"""

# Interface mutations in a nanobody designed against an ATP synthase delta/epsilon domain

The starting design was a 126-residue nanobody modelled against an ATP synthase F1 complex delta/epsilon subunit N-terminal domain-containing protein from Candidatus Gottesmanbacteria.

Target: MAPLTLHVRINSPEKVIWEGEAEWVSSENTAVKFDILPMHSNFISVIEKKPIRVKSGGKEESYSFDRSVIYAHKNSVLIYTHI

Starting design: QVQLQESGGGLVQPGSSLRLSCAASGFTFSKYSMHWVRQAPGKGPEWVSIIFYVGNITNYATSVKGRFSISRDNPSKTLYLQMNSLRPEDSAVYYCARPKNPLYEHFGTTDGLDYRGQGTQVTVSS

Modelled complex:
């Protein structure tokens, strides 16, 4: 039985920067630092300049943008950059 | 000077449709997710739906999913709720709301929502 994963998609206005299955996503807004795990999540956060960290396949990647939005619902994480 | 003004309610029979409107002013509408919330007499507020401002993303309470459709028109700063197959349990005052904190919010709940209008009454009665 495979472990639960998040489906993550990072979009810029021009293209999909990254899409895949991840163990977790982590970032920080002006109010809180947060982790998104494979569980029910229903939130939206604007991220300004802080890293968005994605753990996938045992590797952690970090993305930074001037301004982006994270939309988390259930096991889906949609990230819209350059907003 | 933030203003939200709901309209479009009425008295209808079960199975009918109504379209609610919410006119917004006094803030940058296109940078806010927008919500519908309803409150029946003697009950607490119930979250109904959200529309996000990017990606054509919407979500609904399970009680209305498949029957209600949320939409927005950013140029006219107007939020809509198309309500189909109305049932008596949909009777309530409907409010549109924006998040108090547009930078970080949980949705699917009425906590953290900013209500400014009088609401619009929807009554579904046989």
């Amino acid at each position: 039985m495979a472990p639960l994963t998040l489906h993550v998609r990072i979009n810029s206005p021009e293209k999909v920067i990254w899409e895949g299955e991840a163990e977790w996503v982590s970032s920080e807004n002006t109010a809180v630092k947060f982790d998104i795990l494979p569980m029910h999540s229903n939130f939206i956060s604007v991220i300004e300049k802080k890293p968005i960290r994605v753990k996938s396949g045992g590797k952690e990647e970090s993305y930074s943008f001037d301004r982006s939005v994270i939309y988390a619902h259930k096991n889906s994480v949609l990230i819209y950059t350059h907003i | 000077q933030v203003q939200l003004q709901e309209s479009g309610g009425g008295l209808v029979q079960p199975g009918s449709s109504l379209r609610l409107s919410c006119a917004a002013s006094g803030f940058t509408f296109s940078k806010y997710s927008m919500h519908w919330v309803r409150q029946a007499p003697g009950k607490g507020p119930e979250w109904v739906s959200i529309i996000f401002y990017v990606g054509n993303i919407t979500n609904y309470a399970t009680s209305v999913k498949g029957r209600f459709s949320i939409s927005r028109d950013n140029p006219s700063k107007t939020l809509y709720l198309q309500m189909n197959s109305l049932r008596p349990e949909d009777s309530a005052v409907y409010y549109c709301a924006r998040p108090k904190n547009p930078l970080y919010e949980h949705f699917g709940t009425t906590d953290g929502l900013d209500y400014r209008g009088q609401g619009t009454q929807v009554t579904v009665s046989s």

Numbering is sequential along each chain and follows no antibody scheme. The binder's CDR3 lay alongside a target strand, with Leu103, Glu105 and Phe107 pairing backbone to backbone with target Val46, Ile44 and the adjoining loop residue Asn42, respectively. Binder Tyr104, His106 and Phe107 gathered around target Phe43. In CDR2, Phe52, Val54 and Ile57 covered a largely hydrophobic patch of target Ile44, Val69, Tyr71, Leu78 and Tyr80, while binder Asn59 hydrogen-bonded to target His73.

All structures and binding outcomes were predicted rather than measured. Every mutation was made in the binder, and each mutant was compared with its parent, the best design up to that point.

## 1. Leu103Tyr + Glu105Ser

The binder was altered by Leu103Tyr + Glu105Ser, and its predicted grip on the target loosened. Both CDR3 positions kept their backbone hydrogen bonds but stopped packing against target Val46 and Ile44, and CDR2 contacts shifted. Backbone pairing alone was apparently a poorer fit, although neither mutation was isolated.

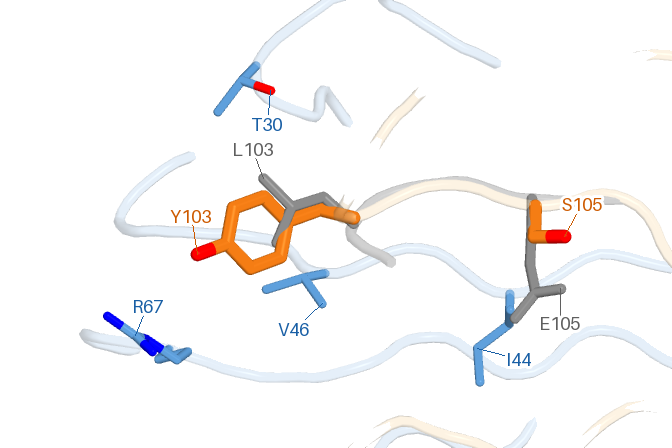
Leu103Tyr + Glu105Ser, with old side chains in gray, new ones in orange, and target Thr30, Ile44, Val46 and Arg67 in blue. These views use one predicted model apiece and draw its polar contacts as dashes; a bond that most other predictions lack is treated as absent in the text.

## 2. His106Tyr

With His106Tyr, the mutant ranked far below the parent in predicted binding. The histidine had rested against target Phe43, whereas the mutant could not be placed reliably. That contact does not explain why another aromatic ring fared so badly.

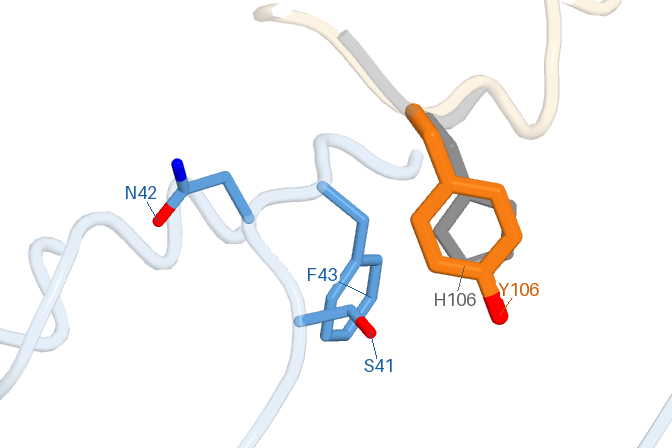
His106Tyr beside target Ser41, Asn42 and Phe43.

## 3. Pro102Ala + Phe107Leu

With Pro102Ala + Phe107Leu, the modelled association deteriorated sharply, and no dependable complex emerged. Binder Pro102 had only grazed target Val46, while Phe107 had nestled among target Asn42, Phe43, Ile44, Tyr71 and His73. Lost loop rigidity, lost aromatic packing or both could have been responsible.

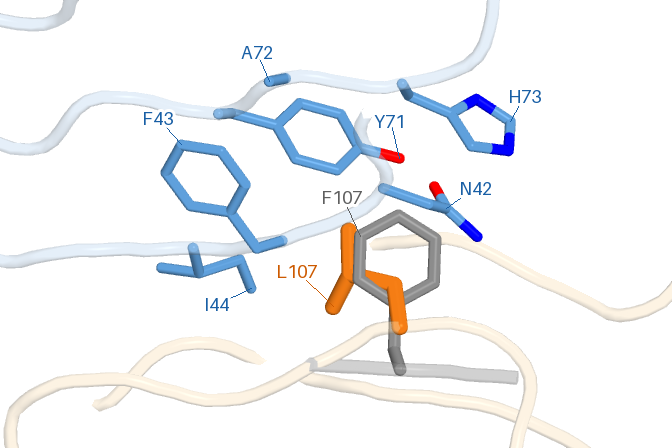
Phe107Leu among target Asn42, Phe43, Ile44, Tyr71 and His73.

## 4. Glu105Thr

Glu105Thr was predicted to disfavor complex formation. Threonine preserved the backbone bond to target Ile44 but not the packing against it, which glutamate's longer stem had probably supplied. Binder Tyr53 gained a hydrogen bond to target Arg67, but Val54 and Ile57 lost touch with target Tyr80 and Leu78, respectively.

"""
"""

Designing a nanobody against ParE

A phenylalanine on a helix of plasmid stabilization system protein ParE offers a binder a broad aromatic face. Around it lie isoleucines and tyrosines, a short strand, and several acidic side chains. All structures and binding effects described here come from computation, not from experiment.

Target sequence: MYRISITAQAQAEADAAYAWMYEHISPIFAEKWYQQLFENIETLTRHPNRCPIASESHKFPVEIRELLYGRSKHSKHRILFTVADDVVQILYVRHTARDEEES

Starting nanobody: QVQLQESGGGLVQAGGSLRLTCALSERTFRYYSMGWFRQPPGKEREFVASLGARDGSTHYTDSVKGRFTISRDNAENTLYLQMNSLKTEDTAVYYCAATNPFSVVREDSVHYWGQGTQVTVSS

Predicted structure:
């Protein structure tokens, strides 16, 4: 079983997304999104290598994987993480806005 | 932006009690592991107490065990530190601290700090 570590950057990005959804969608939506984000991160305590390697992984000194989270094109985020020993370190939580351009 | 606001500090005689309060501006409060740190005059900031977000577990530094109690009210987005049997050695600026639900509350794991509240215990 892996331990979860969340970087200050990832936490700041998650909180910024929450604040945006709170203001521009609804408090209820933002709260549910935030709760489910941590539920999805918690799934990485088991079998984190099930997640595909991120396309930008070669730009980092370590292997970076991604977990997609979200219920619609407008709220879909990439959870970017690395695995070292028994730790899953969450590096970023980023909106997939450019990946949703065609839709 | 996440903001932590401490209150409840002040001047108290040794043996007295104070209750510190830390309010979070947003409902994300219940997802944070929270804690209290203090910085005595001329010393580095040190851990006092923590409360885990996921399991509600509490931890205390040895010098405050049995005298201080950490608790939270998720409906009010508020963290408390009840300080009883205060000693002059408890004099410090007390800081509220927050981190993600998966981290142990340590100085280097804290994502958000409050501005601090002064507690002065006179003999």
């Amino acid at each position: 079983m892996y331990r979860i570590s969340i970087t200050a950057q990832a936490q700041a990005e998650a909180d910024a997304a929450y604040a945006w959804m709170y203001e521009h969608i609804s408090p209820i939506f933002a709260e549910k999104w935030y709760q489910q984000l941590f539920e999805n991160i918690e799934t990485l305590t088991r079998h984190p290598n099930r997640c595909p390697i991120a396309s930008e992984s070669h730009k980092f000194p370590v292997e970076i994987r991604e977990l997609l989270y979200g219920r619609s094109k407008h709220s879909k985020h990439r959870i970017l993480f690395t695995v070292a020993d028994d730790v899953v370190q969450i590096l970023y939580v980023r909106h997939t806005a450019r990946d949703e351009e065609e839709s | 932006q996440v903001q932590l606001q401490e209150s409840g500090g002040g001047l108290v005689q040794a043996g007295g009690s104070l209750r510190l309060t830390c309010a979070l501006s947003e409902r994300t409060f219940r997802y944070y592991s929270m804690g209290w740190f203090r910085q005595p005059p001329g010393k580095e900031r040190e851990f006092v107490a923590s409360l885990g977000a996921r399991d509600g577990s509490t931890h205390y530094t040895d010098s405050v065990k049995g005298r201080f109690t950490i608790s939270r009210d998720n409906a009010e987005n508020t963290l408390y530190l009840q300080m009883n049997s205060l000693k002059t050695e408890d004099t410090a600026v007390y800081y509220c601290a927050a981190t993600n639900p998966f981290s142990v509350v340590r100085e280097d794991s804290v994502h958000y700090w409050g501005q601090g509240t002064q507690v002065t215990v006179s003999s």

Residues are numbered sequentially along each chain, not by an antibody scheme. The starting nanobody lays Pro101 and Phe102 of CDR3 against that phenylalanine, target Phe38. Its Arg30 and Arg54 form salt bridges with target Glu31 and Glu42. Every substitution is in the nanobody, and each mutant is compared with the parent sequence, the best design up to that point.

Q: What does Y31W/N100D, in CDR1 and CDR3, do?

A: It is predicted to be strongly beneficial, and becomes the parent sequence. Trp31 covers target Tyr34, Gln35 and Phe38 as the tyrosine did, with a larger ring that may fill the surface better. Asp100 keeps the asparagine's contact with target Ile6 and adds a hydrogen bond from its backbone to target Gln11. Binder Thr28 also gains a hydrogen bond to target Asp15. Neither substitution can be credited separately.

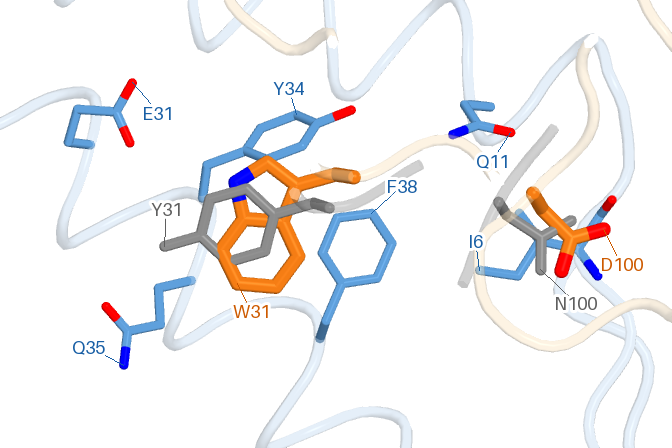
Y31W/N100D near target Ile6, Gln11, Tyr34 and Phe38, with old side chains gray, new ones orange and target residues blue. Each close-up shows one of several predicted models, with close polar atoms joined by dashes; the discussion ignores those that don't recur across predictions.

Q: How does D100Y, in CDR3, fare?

"""

• WHAT IS BEING ASKED: Among the lines above, the one with "With His106Tyr, the" opens the part to repeat and the one with "## 4. Glu105Thr" closes it; repeat only that part exactly, with no pictures.

• SOLUTION:
With His106Tyr, the mutant ranked far below the parent in predicted binding. The histidine had rested against target Phe43, whereas the mutant could not be placed reliably. That contact does not explain why another aromatic ring fared so badly.

His106Tyr beside target Ser41, Asn42 and Phe43.

## 3. Pro102Ala + Phe107Leu

With Pro102Ala + Phe107Leu, the modelled association deteriorated sharply, and no dependable complex emerged. Binder Pro102 had only grazed target Val46, while Phe107 had nestled among target Asn42, Phe43, Ile44, Tyr71 and His73. Lost loop rigidity, lost aromatic packing or both could have been responsible.

Phe107Leu among target Asn42, Phe43, Ile44, Tyr71 and His73.

## 4. Glu105Thr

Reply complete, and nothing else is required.